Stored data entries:

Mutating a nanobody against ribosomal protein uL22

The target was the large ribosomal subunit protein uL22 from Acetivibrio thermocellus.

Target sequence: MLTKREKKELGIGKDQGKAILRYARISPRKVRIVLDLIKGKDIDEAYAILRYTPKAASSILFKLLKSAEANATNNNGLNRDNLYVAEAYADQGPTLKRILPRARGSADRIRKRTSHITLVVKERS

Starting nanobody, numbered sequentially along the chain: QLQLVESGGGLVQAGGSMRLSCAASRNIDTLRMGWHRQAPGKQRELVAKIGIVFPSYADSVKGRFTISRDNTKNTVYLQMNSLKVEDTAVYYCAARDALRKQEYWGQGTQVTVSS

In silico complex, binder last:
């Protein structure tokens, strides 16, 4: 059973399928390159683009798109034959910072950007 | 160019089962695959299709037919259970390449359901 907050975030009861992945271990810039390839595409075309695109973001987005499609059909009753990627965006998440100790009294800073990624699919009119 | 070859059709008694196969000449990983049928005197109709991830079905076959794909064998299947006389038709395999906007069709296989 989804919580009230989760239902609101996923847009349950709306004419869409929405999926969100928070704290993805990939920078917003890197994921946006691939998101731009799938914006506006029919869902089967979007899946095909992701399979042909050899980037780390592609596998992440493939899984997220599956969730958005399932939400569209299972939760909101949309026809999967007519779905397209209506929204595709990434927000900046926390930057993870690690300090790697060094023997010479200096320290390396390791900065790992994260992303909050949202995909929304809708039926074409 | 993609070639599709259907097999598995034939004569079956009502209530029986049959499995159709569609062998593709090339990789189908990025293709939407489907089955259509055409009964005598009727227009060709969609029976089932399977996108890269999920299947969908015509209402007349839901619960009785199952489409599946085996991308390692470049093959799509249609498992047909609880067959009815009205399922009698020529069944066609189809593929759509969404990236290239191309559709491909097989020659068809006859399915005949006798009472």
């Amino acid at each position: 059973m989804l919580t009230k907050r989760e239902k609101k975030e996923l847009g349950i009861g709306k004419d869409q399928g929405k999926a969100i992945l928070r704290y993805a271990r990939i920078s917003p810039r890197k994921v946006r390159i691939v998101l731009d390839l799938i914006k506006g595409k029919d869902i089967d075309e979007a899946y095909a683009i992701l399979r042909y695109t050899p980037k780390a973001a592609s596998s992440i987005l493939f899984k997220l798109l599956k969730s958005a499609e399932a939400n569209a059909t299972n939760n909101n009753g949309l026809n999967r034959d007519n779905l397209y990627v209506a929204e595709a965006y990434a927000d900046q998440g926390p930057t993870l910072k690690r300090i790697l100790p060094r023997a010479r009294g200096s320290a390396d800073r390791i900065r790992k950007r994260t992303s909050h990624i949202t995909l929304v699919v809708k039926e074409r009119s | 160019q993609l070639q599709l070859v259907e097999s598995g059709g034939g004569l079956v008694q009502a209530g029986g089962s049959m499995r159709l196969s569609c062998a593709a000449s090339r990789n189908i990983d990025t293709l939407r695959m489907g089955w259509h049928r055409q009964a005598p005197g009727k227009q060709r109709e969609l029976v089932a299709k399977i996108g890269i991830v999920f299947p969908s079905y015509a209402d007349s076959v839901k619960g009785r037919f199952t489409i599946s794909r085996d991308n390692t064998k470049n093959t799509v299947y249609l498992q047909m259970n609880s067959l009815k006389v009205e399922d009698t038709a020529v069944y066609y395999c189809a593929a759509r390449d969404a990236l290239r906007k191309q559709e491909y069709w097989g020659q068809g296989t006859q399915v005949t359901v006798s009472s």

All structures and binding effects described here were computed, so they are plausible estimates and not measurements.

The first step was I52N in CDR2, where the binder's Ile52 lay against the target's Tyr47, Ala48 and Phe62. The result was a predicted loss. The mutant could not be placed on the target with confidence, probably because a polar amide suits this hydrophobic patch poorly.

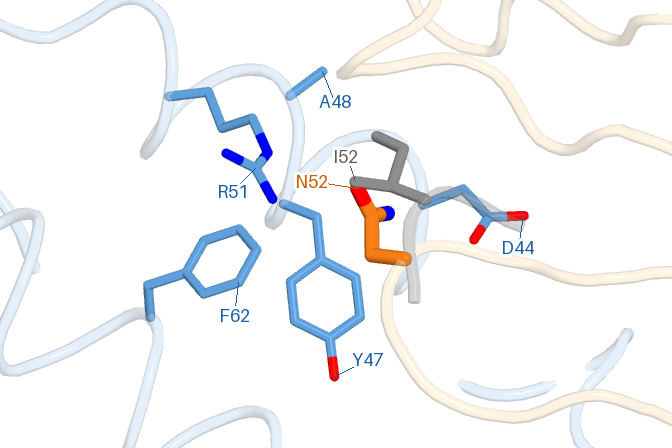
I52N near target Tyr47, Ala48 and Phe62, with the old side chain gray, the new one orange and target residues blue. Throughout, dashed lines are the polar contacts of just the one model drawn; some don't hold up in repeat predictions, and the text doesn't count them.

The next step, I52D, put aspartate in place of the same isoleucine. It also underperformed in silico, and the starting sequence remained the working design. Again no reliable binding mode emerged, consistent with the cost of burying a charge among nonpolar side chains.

PROBLEM REQUIREMENTS: Transcribe the records above from the line holding "The target was" down to the line holding "In silico complex, binder", inclusive, without adding anything.

EXERCISE RESULT:
The target was the large ribosomal subunit protein uL22 from Acetivibrio thermocellus.

Target sequence: MLTKREKKELGIGKDQGKAILRYARISPRKVRIVLDLIKGKDIDEAYAILRYTPKAASSILFKLLKSAEANATNNNGLNRDNLYVAEAYADQGPTLKRILPRARGSADRIRKRTSHITLVVKERS

Starting nanobody, numbered sequentially along the chain: QLQLVESGGGLVQAGGSMRLSCAASRNIDTLRMGWHRQAPGKQRELVAKIGIVFPSYADSVKGRFTISRDNTKNTVYLQMNSLKVEDTAVYYCAARDALRKQEYWGQGTQVTVSS

In silico complex, binder last:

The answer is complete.